> Task brief: For this exercise, return the line containing "## Step 1: R77M" and every line after it through the end of the records below, without alteration.
-------- Dataset extract --------
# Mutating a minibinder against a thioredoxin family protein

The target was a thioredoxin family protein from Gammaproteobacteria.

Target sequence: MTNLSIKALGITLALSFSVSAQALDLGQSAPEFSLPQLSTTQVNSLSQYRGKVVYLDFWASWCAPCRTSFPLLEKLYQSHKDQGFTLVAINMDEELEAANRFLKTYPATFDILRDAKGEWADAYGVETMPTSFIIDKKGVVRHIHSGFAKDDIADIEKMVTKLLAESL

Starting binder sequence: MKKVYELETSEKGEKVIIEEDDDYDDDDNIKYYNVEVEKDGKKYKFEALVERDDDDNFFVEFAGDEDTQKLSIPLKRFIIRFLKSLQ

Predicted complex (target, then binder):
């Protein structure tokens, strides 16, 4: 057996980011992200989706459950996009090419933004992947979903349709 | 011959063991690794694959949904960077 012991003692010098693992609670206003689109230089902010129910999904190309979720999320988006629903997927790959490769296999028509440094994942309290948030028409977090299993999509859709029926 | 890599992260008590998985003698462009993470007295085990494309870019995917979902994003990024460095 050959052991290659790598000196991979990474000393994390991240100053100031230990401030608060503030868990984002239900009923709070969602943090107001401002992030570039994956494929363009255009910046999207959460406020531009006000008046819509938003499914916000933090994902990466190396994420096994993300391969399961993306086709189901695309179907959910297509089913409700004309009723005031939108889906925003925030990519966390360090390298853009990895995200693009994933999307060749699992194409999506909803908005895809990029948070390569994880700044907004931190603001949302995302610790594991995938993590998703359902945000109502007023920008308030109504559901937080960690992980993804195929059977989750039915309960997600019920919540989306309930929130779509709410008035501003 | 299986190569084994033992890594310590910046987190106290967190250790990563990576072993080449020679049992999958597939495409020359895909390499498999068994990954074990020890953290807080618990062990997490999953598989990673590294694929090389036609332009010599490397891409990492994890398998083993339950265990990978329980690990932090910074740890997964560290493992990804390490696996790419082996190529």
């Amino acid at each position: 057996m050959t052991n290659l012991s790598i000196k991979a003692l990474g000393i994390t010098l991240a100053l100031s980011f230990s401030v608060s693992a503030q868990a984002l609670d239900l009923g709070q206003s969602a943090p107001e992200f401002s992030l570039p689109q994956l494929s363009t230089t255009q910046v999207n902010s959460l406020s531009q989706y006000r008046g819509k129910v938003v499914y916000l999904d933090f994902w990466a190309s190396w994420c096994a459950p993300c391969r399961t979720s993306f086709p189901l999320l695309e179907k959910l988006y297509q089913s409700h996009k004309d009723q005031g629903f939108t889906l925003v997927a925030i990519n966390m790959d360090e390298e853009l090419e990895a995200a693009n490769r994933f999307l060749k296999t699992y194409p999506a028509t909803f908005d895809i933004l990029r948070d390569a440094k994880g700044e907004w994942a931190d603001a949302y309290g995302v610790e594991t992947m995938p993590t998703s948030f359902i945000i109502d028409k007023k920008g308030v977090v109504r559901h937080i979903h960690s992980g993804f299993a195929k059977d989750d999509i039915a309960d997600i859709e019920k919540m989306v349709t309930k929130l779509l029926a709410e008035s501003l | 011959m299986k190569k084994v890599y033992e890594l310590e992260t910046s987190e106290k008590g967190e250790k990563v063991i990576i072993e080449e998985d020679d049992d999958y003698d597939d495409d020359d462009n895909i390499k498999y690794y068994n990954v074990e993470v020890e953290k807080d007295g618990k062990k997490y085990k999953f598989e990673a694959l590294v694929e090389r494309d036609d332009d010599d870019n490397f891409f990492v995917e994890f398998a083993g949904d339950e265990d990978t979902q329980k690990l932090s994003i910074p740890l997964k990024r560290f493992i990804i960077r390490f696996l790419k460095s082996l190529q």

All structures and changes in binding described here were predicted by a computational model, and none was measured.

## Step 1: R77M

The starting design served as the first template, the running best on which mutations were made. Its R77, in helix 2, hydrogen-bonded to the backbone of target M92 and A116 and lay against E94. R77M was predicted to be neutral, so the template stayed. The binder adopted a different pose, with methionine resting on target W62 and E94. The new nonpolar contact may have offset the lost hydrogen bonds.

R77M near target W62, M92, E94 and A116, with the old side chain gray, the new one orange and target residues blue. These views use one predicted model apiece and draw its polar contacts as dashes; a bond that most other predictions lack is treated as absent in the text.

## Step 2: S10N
--------
> Result:
## Step 1: R77M

The starting design served as the first template, the running best on which mutations were made. Its R77, in helix 2, hydrogen-bonded to the backbone of target M92 and A116 and lay against E94. R77M was predicted to be neutral, so the template stayed. The binder adopted a different pose, with methionine resting on target W62 and E94. The new nonpolar contact may have offset the lost hydrogen bonds.

R77M near target W62, M92, E94 and A116, with the old side chain gray, the new one orange and target residues blue. These views use one predicted model apiece and draw its polar contacts as dashes; a bond that most other predictions lack is treated as absent in the text.

## Step 2: S10N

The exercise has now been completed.